# EXERCISE:
Collect from the data below each line with "gets".

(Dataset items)
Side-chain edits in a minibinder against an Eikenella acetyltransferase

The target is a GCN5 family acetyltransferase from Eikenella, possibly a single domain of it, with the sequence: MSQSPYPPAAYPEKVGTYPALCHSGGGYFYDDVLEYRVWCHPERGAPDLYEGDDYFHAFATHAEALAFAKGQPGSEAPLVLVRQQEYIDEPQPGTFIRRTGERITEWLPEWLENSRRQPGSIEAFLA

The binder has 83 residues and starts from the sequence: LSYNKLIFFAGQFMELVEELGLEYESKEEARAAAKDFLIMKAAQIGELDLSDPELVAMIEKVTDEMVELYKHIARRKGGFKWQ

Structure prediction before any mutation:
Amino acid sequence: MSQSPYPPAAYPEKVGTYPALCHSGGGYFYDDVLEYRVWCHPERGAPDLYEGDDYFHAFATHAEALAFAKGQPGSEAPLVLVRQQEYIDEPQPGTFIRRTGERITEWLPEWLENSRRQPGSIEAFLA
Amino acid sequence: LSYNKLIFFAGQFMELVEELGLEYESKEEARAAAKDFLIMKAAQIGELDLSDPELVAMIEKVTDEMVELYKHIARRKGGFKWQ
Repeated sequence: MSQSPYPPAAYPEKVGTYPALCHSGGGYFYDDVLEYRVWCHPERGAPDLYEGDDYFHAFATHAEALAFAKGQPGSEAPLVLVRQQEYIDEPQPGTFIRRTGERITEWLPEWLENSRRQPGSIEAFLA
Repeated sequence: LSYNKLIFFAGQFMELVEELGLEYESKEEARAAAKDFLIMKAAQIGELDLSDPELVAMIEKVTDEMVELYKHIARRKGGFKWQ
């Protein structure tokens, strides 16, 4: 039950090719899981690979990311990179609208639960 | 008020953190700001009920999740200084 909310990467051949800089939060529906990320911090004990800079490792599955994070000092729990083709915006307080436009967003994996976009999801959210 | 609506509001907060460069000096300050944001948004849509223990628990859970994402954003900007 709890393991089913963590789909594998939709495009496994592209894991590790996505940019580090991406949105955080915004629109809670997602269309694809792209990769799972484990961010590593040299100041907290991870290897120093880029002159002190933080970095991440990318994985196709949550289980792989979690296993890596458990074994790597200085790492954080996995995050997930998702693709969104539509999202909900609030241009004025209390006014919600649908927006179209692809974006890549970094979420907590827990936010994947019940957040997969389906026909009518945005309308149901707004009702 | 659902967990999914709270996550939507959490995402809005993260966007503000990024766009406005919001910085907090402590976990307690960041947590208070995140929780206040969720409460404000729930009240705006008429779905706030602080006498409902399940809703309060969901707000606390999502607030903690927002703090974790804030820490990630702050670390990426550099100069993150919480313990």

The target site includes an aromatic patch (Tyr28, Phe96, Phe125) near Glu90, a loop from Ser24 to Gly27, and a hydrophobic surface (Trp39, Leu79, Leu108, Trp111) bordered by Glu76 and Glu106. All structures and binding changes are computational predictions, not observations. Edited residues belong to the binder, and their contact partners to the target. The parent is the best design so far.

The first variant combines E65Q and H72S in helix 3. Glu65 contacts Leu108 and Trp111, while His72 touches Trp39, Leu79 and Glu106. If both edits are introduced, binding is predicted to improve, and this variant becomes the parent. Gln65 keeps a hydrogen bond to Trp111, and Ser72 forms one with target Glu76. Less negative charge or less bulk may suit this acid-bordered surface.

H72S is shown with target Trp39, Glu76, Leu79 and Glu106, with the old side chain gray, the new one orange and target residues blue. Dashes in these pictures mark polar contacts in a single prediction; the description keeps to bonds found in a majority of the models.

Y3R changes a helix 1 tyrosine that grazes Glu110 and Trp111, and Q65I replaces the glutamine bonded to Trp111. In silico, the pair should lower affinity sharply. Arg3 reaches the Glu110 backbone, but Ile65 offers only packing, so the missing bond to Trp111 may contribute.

==

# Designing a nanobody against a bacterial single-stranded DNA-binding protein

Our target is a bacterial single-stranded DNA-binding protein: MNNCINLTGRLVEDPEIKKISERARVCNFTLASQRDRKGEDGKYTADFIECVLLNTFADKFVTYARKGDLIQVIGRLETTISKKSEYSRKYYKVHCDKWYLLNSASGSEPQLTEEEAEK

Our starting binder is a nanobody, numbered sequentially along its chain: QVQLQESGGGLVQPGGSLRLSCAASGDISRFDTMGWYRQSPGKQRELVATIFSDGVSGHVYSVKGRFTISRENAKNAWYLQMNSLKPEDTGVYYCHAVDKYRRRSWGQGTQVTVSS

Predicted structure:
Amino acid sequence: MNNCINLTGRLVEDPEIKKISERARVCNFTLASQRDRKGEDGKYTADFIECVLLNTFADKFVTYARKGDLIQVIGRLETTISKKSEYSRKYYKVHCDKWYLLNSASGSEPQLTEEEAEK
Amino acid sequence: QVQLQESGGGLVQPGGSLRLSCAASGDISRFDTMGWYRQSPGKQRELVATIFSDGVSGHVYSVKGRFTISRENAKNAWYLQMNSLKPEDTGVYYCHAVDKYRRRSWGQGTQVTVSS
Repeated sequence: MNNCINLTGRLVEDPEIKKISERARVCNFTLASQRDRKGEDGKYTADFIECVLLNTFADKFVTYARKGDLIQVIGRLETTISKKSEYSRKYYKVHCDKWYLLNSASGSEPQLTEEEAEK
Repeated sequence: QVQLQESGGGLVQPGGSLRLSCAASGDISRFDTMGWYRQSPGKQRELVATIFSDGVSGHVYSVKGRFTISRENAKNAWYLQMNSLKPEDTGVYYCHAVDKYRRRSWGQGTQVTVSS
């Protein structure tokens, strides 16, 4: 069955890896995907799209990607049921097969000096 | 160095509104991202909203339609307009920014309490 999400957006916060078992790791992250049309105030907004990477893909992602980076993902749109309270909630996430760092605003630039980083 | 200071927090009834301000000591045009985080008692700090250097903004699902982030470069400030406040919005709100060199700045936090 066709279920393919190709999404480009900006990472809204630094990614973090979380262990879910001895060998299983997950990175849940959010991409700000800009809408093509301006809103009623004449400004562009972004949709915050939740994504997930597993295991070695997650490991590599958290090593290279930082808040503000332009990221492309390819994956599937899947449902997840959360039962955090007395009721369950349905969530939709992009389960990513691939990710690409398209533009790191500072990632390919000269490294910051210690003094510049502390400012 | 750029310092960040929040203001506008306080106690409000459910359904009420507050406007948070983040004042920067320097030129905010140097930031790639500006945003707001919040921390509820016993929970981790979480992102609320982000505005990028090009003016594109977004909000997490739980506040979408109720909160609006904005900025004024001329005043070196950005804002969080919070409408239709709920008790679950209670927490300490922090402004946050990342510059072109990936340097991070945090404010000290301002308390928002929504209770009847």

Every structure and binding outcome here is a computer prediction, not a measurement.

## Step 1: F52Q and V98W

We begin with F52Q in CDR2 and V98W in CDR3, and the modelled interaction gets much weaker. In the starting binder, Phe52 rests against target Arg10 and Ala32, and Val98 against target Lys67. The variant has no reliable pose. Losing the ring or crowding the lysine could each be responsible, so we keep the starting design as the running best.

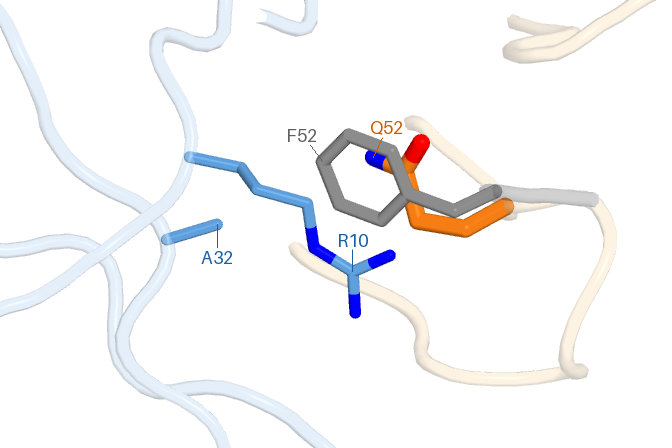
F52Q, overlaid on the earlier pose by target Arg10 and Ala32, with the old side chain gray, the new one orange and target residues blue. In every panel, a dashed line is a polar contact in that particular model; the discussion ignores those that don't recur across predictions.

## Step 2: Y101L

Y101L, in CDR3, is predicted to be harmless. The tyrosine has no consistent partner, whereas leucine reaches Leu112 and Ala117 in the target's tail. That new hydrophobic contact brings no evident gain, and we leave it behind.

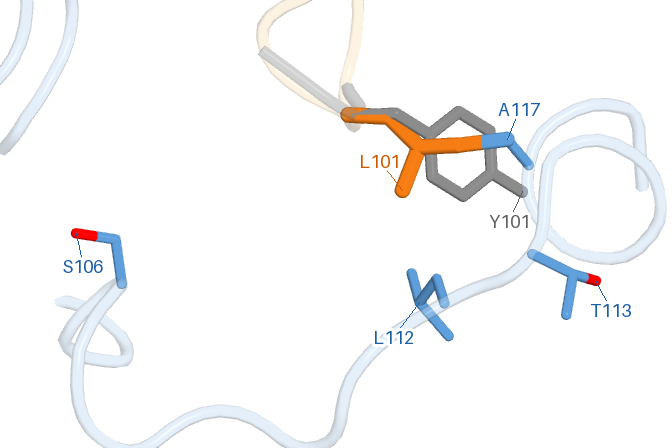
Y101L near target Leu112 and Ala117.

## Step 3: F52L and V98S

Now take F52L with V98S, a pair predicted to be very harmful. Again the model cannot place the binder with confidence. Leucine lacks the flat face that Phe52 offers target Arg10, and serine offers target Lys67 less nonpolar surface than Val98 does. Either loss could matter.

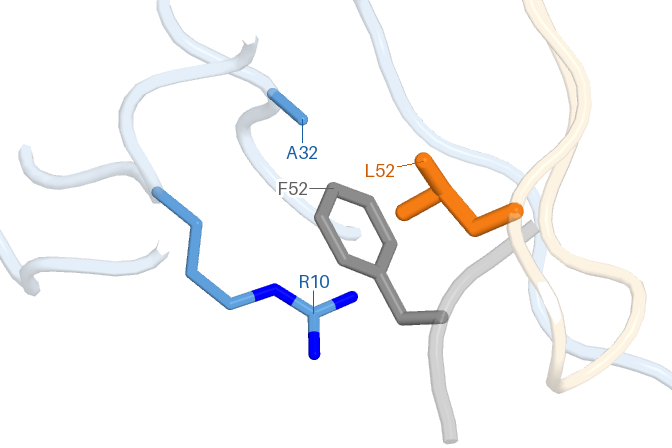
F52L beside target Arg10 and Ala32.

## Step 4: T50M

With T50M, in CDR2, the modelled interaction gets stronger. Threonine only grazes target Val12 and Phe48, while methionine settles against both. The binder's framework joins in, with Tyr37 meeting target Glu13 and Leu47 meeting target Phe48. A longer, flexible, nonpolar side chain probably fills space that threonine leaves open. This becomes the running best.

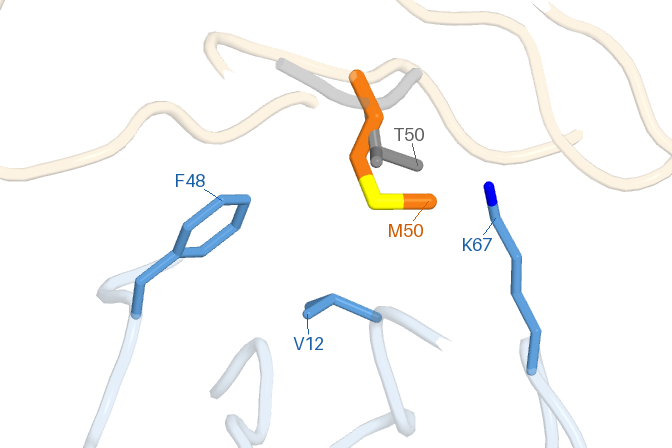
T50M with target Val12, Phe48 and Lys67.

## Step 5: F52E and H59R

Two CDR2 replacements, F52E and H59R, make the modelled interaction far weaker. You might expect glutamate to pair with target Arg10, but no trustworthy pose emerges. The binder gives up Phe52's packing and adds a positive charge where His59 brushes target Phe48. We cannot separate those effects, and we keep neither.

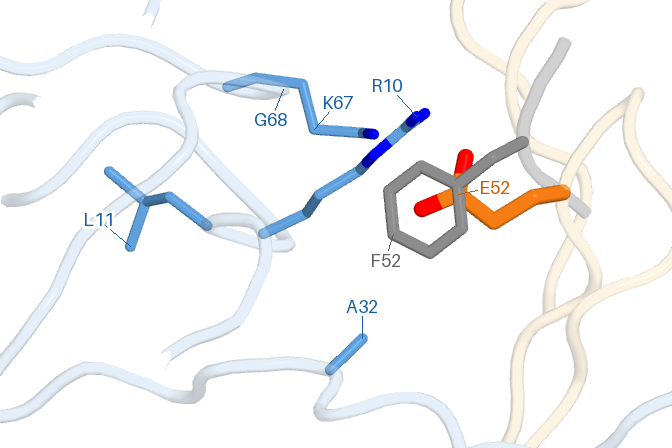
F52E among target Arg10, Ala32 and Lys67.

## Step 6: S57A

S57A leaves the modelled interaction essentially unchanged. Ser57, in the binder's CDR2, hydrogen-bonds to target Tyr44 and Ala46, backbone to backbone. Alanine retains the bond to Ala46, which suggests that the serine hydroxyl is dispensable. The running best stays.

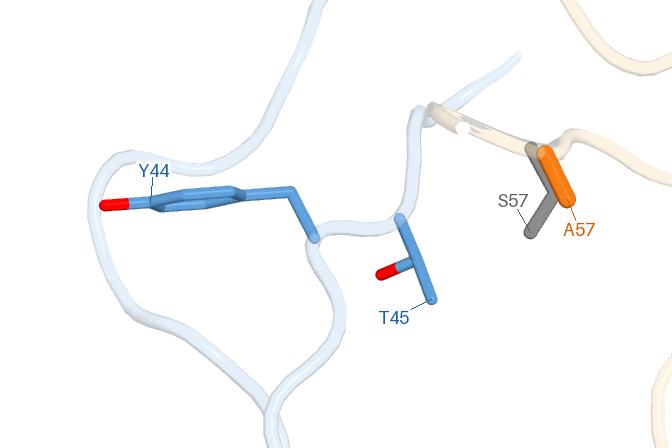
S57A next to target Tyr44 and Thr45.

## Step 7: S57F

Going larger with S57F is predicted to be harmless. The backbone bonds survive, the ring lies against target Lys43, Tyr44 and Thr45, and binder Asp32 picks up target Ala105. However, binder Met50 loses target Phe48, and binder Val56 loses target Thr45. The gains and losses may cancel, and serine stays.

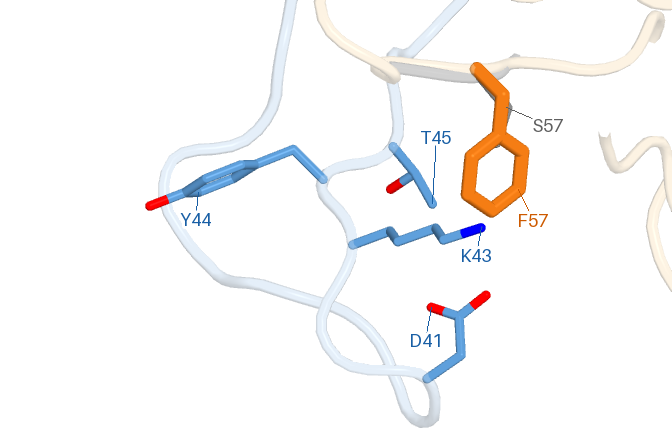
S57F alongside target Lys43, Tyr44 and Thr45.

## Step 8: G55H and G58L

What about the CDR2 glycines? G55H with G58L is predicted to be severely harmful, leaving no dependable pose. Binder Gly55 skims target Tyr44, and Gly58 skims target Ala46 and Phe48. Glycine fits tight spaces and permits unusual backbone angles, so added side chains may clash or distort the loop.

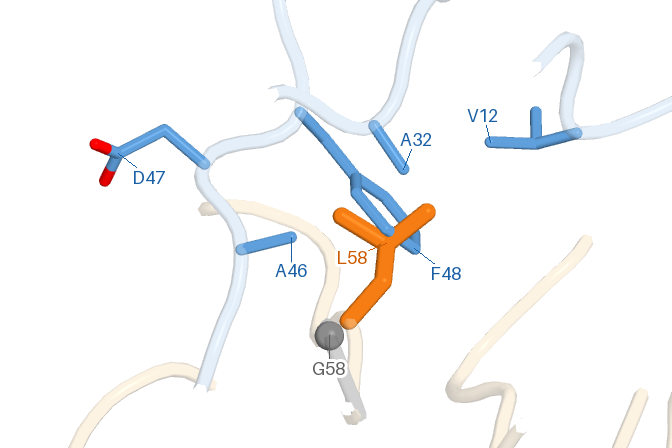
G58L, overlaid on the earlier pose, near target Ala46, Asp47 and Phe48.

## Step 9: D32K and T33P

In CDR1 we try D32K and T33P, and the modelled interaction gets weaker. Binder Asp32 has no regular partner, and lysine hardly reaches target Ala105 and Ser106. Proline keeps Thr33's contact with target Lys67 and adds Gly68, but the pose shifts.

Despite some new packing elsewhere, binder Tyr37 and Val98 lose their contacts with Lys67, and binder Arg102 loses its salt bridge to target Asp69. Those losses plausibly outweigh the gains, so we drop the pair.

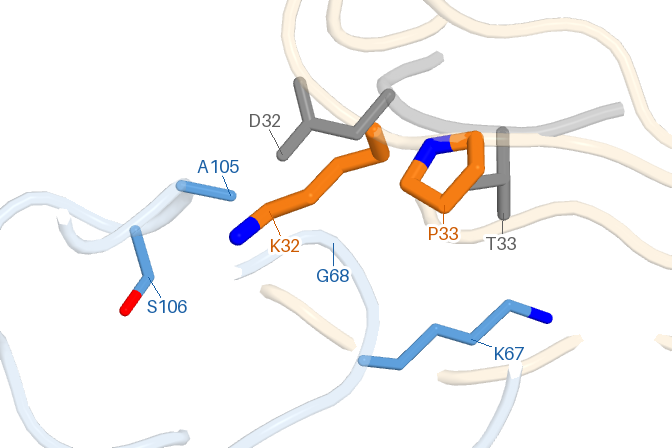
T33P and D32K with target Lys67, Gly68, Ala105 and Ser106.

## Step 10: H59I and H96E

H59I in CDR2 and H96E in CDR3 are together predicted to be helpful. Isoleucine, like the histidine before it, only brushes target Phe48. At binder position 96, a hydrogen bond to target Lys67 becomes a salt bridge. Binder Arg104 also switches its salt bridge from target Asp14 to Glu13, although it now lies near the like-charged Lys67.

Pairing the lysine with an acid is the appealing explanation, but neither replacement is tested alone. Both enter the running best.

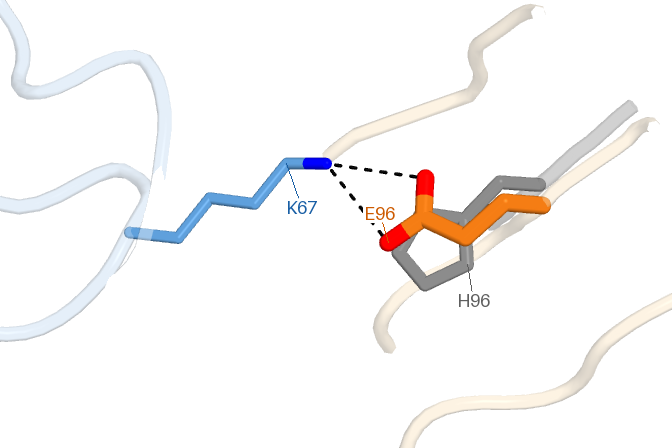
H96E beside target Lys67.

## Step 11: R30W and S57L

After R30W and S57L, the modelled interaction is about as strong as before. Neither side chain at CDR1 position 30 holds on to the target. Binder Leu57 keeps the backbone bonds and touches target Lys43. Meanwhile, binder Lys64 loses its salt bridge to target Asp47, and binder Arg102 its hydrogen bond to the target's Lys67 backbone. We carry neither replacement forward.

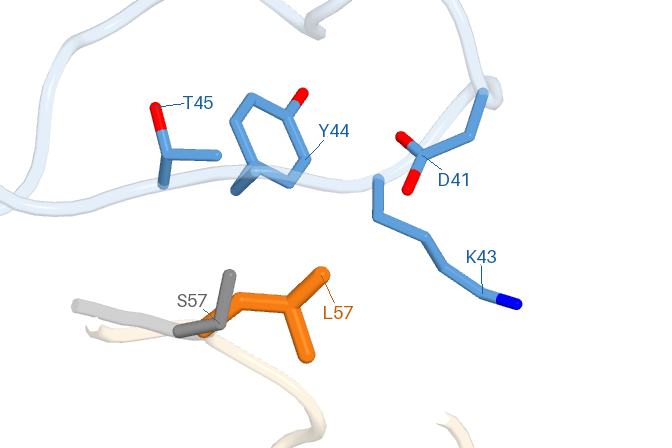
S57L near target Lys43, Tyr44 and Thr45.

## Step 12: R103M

# SOLUTION TO THIS PROBLEM:
We begin with F52Q in CDR2 and V98W in CDR3, and the modelled interaction gets much weaker. In the starting binder, Phe52 rests against target Arg10 and Ala32, and Val98 against target Lys67. The variant has no reliable pose. Losing the ring or crowding the lysine could each be responsible, so we keep the starting design as the running best.
With T50M, in CDR2, the modelled interaction gets stronger. Threonine only grazes target Val12 and Phe48, while methionine settles against both. The binder's framework joins in, with Tyr37 meeting target Glu13 and Leu47 meeting target Phe48. A longer, flexible, nonpolar side chain probably fills space that threonine leaves open. This becomes the running best.
In CDR1 we try D32K and T33P, and the modelled interaction gets weaker. Binder Asp32 has no regular partner, and lysine hardly reaches target Ala105 and Ser106. Proline keeps Thr33's contact with target Lys67 and adds Gly68, but the pose shifts.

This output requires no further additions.